Whether true or not, I recently suggested that people skills in the business world often are more important than any professional, technical or academic training one brings to a job. This proclamation was made in the context of my role as Board Member of Meeting Professionals International’s Greater New York Chapter and my efforts to promote our November education program, “The Power of Understanding People,” presented by Dave Mitchell of the Leadership Difference.
I never guessed I’d have the chance to apply so quickly what I learned in Dave’s session, which was the night before my dry cleaner caper. Teachers used to say about a word, “Use it in a sentence and you own it.” I was still processing the wit and wisdom of Dave and hardly had time to use it in a sentence.

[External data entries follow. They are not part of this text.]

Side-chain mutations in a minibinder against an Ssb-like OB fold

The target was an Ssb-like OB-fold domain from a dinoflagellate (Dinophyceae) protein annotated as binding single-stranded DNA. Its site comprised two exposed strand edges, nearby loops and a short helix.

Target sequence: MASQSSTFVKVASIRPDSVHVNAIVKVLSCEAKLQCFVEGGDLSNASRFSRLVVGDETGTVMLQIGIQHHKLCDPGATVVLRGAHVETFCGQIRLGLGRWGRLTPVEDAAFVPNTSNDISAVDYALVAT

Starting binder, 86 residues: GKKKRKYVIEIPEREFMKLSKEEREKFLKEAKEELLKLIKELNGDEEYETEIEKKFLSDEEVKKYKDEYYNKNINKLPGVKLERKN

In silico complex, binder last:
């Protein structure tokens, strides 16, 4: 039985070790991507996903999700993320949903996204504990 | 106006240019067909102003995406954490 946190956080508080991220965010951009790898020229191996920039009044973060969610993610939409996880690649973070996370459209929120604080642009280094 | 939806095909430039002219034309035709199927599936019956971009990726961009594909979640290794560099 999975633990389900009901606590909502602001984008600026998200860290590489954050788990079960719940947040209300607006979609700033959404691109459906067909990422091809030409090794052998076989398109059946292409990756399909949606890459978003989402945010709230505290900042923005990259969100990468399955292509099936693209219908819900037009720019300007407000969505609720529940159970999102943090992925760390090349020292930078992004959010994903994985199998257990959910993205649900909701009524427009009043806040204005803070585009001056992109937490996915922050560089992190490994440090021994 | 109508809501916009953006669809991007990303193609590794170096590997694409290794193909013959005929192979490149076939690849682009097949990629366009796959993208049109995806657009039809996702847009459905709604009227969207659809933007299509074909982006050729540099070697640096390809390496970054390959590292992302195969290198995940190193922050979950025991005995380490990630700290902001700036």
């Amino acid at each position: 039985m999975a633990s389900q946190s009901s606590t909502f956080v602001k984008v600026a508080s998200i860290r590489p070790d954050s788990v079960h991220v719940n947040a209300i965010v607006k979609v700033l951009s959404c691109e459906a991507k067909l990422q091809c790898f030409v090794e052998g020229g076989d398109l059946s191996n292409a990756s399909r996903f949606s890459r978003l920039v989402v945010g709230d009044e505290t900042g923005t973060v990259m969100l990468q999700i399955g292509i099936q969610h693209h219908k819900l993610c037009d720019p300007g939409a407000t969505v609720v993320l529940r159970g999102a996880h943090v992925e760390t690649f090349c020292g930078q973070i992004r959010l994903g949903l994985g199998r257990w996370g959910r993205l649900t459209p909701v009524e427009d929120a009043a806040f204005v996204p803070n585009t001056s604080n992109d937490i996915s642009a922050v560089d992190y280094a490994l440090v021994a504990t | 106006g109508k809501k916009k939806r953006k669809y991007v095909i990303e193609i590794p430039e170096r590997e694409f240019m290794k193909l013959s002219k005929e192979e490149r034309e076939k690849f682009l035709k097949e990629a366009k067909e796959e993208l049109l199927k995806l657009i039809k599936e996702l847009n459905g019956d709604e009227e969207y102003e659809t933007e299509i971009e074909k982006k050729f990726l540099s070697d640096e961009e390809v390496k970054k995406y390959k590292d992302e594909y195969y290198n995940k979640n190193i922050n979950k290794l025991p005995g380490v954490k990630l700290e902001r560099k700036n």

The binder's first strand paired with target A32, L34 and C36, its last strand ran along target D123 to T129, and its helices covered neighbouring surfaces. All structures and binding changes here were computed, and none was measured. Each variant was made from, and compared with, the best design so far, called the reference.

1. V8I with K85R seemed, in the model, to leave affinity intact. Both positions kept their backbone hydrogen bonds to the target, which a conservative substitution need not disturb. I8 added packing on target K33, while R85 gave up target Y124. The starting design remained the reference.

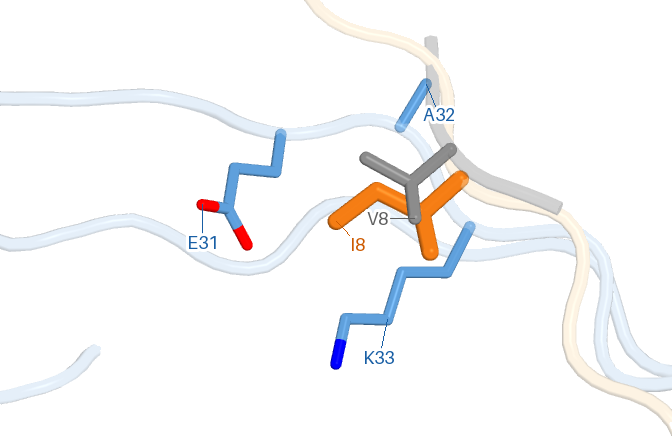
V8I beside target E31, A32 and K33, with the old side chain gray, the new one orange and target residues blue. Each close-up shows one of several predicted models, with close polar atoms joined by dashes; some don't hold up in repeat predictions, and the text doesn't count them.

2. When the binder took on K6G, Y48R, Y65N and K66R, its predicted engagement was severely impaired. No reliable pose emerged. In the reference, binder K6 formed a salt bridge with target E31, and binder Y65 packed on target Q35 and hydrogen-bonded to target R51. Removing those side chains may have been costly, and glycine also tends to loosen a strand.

Dave encourages people to understand their personal communications styles and recognize how those may or may not sit with others with whom they are communicating. Then, make the necessary adjustments.
He segments people into four categories:
· Romantics – who in general value relationships
· Warriors – who value results
· Experts – who value reliability
· Masterminds – who value innovation
To understand the difference using one of Dave’s examples, Romantics might value world peace, while Warriors might consider whom they need to obliterate to achieve it.

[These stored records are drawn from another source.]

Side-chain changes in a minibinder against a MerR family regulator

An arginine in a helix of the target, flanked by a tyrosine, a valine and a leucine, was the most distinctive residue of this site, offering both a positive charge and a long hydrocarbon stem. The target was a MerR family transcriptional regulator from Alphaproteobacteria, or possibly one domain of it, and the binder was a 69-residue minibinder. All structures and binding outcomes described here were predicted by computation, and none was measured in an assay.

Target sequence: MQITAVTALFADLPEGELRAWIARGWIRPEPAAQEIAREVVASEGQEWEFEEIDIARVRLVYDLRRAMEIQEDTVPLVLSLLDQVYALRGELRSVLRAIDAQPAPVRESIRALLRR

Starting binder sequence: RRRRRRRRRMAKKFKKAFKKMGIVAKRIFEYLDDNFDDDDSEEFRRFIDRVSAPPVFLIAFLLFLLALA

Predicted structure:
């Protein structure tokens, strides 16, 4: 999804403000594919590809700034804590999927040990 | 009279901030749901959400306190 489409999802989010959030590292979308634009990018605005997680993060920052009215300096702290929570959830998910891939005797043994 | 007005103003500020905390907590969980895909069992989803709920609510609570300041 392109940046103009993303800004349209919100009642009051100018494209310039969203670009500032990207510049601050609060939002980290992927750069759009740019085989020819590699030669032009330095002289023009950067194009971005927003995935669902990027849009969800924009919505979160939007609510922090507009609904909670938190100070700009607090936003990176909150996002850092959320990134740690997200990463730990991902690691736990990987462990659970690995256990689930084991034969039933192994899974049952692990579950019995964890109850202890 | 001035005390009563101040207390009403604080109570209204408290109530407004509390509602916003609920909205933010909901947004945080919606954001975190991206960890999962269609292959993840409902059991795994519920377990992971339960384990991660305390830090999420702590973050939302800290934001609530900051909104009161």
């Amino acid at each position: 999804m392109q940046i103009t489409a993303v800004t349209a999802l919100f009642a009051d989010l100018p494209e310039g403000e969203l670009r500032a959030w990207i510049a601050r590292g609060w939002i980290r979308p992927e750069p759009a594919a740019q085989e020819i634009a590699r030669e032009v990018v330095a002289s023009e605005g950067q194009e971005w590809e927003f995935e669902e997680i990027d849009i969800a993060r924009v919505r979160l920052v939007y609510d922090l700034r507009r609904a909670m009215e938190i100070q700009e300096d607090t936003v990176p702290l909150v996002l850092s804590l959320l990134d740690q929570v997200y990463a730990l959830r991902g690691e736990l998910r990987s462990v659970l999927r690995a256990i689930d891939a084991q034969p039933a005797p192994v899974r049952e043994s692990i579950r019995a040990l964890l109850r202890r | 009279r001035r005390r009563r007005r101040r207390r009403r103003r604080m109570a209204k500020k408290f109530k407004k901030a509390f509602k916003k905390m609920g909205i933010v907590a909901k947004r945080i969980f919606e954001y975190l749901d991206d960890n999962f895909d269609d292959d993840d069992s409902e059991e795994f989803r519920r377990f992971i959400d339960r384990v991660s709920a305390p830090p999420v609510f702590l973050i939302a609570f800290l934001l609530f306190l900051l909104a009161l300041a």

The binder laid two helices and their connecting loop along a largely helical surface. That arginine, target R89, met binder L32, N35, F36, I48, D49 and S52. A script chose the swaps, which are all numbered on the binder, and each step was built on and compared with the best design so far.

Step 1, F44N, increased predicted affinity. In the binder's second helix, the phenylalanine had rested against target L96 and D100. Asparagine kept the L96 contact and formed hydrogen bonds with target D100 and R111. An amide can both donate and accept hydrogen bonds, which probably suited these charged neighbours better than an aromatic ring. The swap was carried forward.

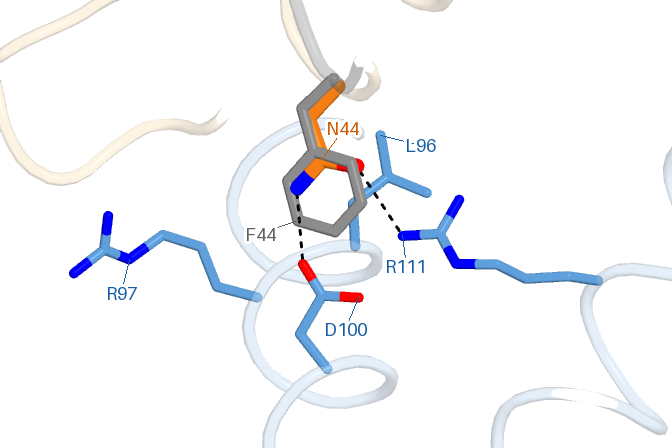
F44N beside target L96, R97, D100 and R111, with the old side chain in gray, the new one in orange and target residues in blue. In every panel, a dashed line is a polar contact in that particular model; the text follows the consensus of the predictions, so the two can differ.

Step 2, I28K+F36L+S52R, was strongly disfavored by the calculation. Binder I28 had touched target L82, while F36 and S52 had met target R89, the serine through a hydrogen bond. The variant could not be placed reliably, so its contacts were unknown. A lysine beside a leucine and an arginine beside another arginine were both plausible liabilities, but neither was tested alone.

It’s fascinating to examine some of the behavioral cues Dave discusses, and the adjustments he recommends once they are identified. For example:
ROMANTICS
Behavioral Cue Recommended Adjustment
-Easy smile -Smile
-Engages in small talk -Use their name
-Personable -Don’t rush to transaction
WARRIORS
Behavioral Cue Recommended Adjustment
-Direct -Show value quickly
-Offers short answers -Get to the point
-May display evidence -Cite example of success
of status
EXPERTS
Behavioral Cue Recommended Adjustment
-Detailed and thorough -Know your stuff
-Conservative -Expect long sales cycle, don’t give up
-Respects procedures -Be thorough
MASTERMINDS
Behavioral Cue Recommended Adjustment
-Creative -Be enthusiastic
-Bore easily -Expand them beyond stated interest
-Impulsive but elusive -Indulge them while they weigh options
Naturally, I'm providing only a snapshot of what could have been a daylong seminar. So back at the dry cleaner, let’s call a spade a spade – I’m a Romantic. My charming fellow customer could only be a Warrior, but I’m hesitant to give him any label that suggests he has human characteristics and fits into one of Dave’s four entirely human categories. Would my newly acquired knowledge about understanding people have helped? It certainly wouldn’t have hurt.

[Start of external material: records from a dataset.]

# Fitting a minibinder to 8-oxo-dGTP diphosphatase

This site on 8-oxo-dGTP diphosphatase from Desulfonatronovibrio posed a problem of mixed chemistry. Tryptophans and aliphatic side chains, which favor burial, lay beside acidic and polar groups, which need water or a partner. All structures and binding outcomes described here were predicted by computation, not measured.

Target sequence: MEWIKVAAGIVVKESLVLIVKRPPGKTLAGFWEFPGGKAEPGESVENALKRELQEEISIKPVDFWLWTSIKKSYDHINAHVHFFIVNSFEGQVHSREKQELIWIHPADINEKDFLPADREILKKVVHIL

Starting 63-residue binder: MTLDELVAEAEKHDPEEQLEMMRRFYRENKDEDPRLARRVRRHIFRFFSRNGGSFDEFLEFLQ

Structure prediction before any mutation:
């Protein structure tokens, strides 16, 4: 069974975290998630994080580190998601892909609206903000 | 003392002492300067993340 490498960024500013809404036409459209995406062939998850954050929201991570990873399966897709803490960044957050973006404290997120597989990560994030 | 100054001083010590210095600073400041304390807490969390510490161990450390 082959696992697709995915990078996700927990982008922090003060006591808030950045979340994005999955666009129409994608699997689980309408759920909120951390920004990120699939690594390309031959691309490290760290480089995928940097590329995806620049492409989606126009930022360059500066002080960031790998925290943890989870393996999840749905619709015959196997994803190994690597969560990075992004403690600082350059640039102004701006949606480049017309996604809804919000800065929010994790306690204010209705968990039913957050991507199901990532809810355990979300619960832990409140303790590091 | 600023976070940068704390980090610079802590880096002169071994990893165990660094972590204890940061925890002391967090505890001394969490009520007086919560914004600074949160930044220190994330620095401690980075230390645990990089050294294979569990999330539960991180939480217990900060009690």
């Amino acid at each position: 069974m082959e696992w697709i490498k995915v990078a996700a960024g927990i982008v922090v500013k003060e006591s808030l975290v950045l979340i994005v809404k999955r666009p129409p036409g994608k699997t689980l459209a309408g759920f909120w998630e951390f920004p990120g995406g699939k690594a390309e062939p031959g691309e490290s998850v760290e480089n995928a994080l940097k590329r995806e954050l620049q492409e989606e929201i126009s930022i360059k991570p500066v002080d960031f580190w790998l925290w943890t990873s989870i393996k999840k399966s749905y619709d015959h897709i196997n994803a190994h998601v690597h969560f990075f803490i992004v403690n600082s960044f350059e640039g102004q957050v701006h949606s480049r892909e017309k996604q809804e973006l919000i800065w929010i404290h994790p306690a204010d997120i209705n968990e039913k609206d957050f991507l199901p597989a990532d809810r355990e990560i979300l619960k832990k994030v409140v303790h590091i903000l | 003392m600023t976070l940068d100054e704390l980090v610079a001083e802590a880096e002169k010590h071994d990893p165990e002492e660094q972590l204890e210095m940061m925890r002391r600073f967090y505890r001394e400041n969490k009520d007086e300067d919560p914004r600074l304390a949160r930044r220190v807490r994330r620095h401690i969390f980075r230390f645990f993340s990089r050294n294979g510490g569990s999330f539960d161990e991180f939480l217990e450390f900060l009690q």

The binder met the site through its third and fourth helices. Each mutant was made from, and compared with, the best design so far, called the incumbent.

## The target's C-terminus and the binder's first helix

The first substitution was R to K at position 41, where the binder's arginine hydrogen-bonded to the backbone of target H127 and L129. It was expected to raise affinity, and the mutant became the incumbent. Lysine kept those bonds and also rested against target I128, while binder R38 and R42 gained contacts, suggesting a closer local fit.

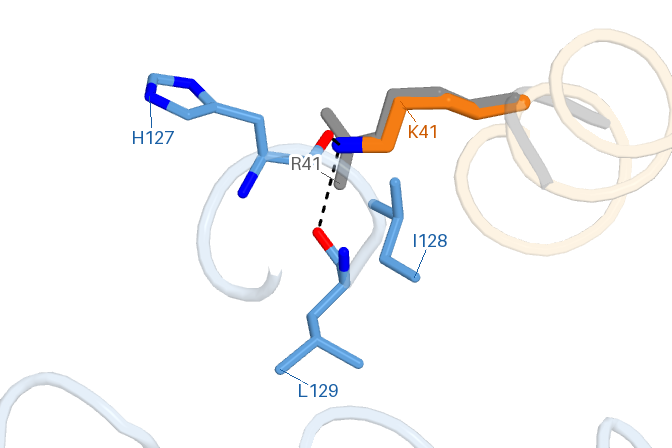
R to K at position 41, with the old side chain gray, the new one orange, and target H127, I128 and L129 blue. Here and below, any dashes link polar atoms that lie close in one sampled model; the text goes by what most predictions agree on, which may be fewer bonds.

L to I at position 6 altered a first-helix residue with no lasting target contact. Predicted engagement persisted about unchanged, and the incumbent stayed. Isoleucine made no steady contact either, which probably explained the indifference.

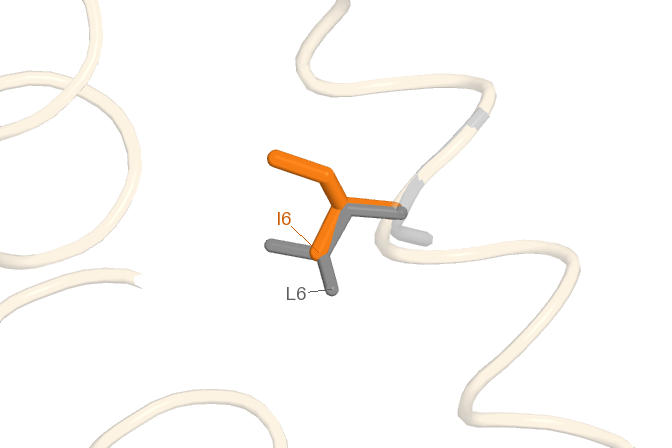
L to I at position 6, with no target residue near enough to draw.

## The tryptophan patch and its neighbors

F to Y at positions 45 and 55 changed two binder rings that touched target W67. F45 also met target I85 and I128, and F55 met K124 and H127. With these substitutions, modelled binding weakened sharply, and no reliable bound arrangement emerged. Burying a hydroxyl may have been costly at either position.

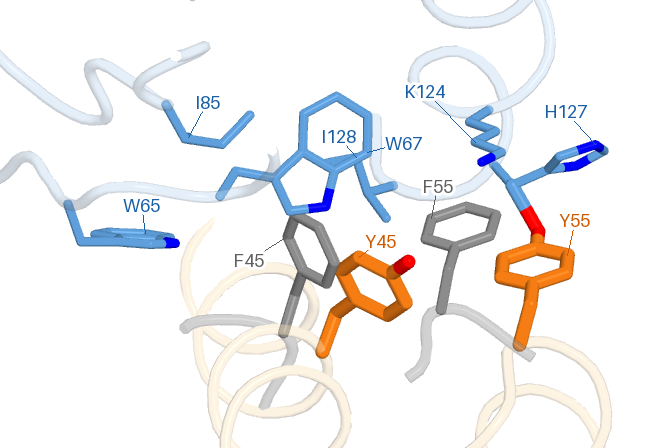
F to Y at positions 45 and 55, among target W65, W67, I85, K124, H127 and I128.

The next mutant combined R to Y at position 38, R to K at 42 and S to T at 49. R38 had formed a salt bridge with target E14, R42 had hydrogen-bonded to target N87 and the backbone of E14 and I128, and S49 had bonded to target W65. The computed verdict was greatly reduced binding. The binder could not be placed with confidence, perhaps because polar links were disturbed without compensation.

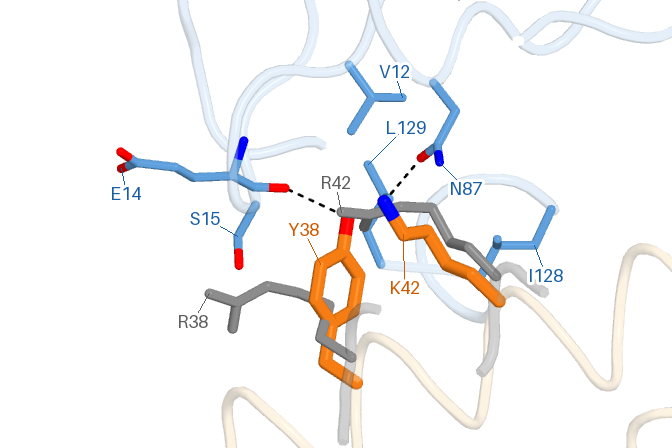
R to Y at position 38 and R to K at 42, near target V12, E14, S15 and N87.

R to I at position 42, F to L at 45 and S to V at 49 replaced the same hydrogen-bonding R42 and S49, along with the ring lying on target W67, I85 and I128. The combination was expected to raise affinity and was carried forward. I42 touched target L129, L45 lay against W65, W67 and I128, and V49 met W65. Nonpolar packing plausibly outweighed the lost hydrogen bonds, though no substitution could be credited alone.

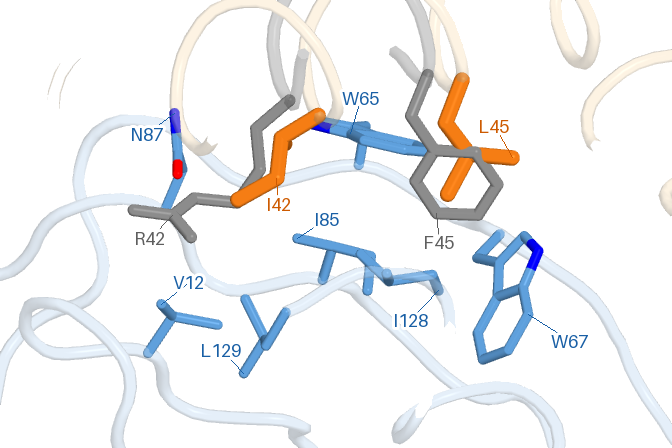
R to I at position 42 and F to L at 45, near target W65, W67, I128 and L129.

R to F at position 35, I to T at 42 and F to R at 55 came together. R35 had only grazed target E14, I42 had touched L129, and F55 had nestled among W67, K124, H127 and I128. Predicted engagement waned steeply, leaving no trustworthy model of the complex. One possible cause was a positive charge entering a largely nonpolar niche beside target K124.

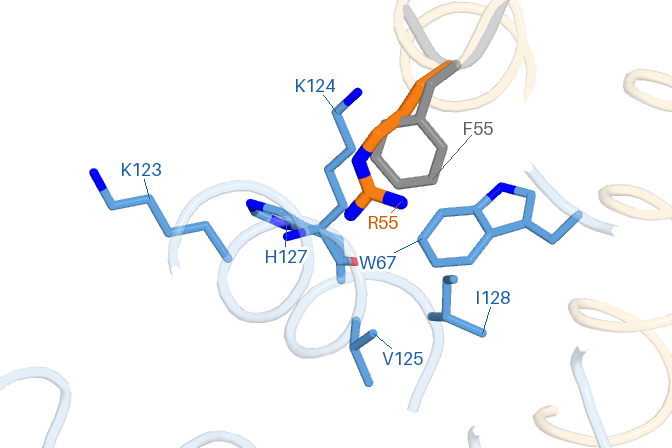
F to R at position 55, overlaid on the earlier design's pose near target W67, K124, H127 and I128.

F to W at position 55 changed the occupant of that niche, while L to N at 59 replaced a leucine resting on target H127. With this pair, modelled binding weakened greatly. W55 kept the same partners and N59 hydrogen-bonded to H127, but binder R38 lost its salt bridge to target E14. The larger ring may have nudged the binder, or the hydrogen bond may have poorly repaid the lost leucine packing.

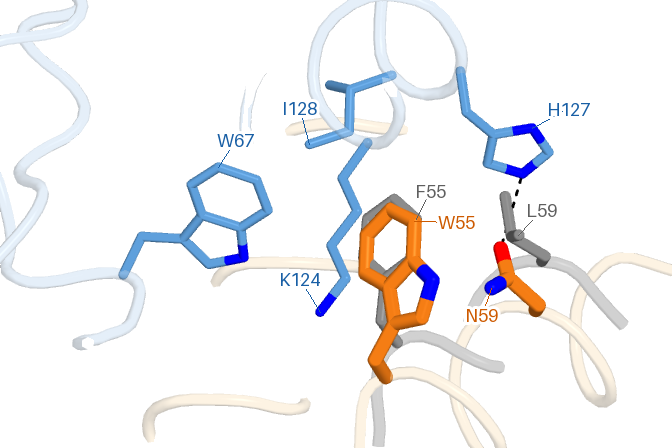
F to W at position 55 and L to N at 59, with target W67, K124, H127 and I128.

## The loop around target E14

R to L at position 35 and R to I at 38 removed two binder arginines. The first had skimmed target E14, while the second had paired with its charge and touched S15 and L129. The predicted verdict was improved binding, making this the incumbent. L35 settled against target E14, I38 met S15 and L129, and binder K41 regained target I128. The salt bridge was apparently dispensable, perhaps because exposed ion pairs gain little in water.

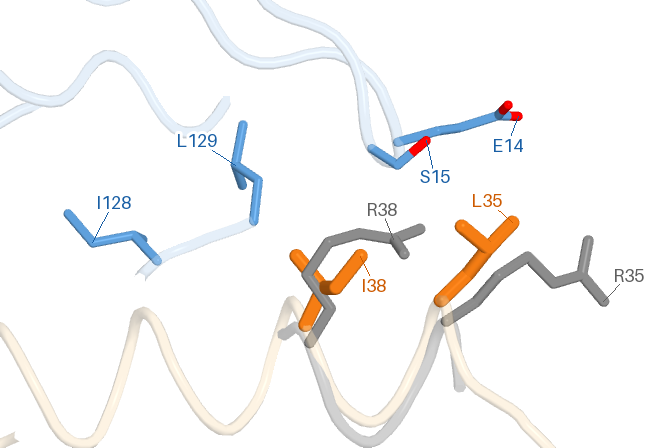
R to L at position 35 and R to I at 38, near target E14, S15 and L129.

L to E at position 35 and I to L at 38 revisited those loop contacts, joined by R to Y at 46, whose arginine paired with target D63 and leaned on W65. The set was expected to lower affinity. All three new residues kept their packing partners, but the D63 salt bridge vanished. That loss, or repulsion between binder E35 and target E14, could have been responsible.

This post began last night as a simple tribute to a great presenter and educator, Dave Mitchell. My expectations for him were high, and he exceeded them. But then commotion at the dry cleaner gave me the chance to think about the way I think, and also draw a connection between Dave’s remarks and the traits of some great leaders I’ve known in my own business experience. As it turns out, I've had extensive dealings and special admiration for those who possessed the people skills to motivate others and realize continued success, and didn't necessarily exhibit off-the-charts intelligence, instinct, acumen or creativity. (Of course, I'm not referring to anyone for whom I've ever worked directly -- all my former bosses who might be reading this certainly realize that, don't they?) (Sweat.) Rather than frown upon what you might see as these leaders’ shortcomings, I have to applaud their strengths and achievements.
Thanks, Dave, for bringing home my theory on the importance of people skills relative to more professional and technical skills, and the practicality of applying them to everyday life. It's already forced me to take an extra hard look at the way I think, process and react. And all is well -- that is, as long as I have enough clean shirts in the closet to last me for an extended period.